## WHAT THE EXERCISE ASKS
The lines from the start of the data up to and including the one with "The starting nanobody" should be returned exactly, and nothing else.

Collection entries
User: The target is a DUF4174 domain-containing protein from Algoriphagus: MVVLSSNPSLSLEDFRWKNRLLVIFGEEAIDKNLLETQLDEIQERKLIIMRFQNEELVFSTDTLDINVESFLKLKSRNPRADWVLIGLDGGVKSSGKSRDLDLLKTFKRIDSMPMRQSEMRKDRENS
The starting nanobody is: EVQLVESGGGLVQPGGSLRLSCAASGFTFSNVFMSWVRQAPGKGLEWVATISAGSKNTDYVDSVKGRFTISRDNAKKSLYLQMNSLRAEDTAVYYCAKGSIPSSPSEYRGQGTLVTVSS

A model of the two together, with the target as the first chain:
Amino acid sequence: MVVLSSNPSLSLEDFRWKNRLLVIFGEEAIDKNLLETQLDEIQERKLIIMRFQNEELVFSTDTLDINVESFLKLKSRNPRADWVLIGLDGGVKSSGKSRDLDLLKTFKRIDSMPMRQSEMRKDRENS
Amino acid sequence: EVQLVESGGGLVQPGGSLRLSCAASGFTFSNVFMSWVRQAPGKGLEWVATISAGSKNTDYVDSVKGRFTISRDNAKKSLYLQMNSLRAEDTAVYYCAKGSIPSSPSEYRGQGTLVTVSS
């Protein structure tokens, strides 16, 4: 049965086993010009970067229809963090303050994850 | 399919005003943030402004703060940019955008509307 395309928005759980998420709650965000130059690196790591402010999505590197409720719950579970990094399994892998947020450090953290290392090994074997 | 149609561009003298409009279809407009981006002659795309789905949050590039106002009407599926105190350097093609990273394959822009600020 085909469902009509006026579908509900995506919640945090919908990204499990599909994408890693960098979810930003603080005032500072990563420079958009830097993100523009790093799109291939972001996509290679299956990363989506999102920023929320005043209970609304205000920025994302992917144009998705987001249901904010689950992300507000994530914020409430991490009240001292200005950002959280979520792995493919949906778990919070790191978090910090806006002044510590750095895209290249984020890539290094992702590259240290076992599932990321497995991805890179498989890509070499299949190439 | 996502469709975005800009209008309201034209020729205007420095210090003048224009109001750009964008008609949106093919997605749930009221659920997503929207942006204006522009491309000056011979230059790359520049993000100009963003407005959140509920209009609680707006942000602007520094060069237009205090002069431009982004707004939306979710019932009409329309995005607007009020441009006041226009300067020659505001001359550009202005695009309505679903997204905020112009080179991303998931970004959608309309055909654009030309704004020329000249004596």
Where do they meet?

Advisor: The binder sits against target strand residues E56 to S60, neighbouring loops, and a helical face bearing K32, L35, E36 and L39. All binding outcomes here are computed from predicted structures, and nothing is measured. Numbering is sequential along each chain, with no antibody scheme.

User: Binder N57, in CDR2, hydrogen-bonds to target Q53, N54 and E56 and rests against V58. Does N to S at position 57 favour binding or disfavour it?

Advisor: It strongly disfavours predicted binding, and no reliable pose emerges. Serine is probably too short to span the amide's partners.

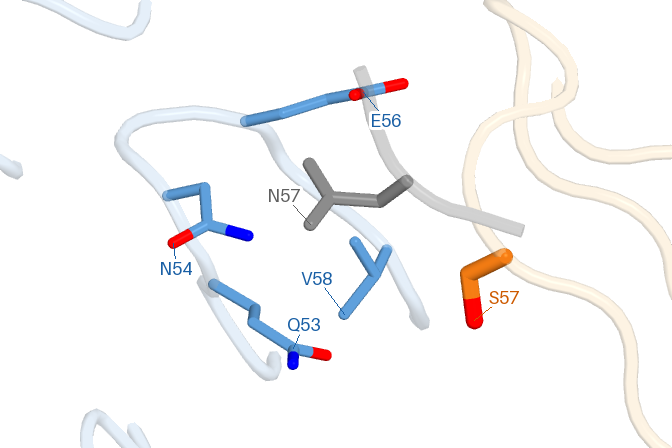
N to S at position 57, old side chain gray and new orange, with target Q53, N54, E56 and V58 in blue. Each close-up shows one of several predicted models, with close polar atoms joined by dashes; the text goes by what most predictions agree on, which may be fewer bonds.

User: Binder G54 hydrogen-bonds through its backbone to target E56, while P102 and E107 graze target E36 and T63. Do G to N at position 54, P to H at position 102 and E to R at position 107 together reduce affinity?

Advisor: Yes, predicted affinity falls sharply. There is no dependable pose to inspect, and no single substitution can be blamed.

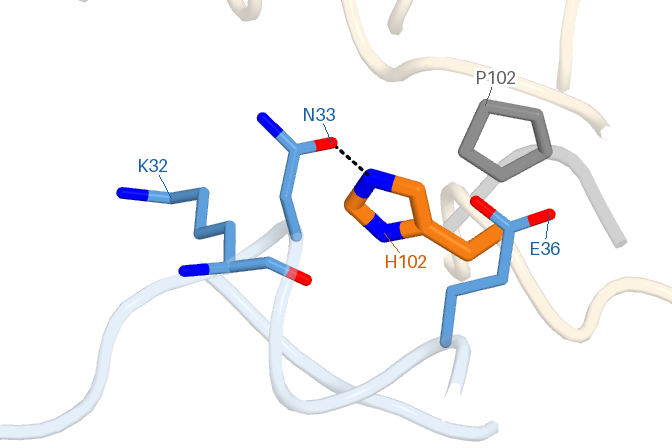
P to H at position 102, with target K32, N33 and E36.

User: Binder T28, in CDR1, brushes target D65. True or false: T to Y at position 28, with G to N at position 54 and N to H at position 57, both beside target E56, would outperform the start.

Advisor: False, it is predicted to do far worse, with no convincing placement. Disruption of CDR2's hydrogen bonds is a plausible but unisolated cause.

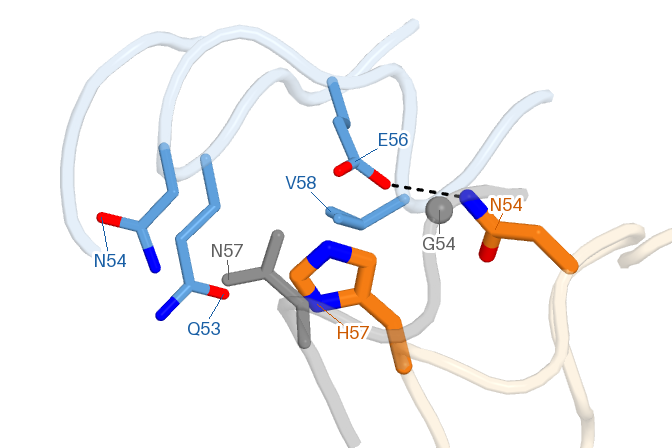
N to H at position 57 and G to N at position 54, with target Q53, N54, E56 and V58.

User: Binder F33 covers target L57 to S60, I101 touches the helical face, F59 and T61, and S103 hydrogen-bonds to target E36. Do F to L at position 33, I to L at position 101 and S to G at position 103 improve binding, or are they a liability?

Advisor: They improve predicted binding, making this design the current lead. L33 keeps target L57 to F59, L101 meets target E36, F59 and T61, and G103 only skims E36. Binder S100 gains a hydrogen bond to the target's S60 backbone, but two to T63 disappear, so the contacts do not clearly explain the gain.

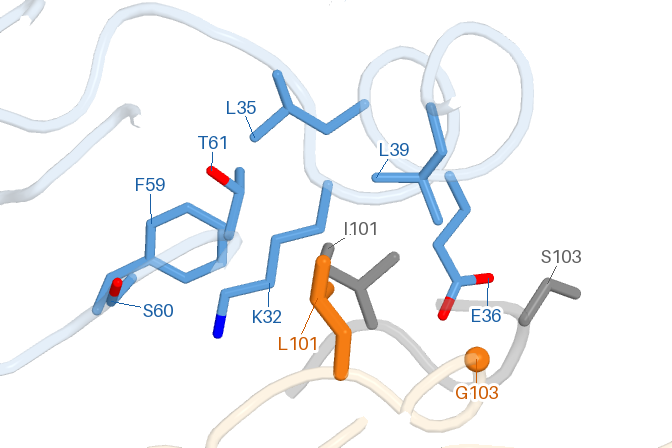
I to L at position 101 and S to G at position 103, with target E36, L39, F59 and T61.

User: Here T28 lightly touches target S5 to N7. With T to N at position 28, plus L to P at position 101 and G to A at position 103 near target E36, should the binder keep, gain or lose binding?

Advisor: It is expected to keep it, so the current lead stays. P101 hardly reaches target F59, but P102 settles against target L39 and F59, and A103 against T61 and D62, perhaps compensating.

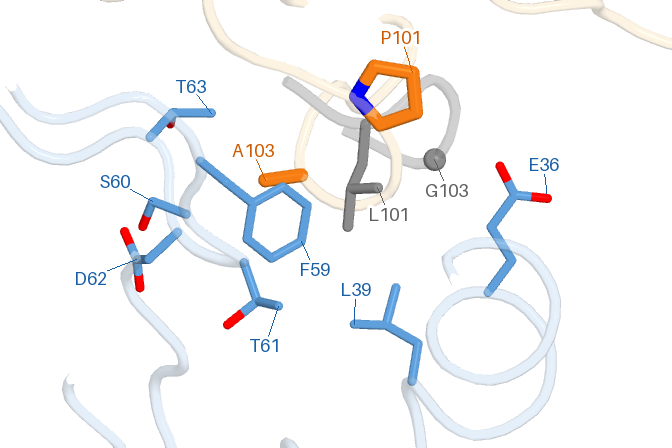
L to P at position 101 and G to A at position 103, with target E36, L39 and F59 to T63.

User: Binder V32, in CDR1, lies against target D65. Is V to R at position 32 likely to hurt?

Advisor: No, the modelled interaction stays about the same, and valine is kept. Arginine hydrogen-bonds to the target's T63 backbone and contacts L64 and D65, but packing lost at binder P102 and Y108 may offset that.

## RESULT OF THE EXERCISE
User: The target is a DUF4174 domain-containing protein from Algoriphagus: MVVLSSNPSLSLEDFRWKNRLLVIFGEEAIDKNLLETQLDEIQERKLIIMRFQNEELVFSTDTLDINVESFLKLKSRNPRADWVLIGLDGGVKSSGKSRDLDLLKTFKRIDSMPMRQSEMRKDRENS
The starting nanobody is: EVQLVESGGGLVQPGGSLRLSCAASGFTFSNVFMSWVRQAPGKGLEWVATISAGSKNTDYVDSVKGRFTISRDNAKKSLYLQMNSLRAEDTAVYYCAKGSIPSSPSEYRGQGTLVTVSS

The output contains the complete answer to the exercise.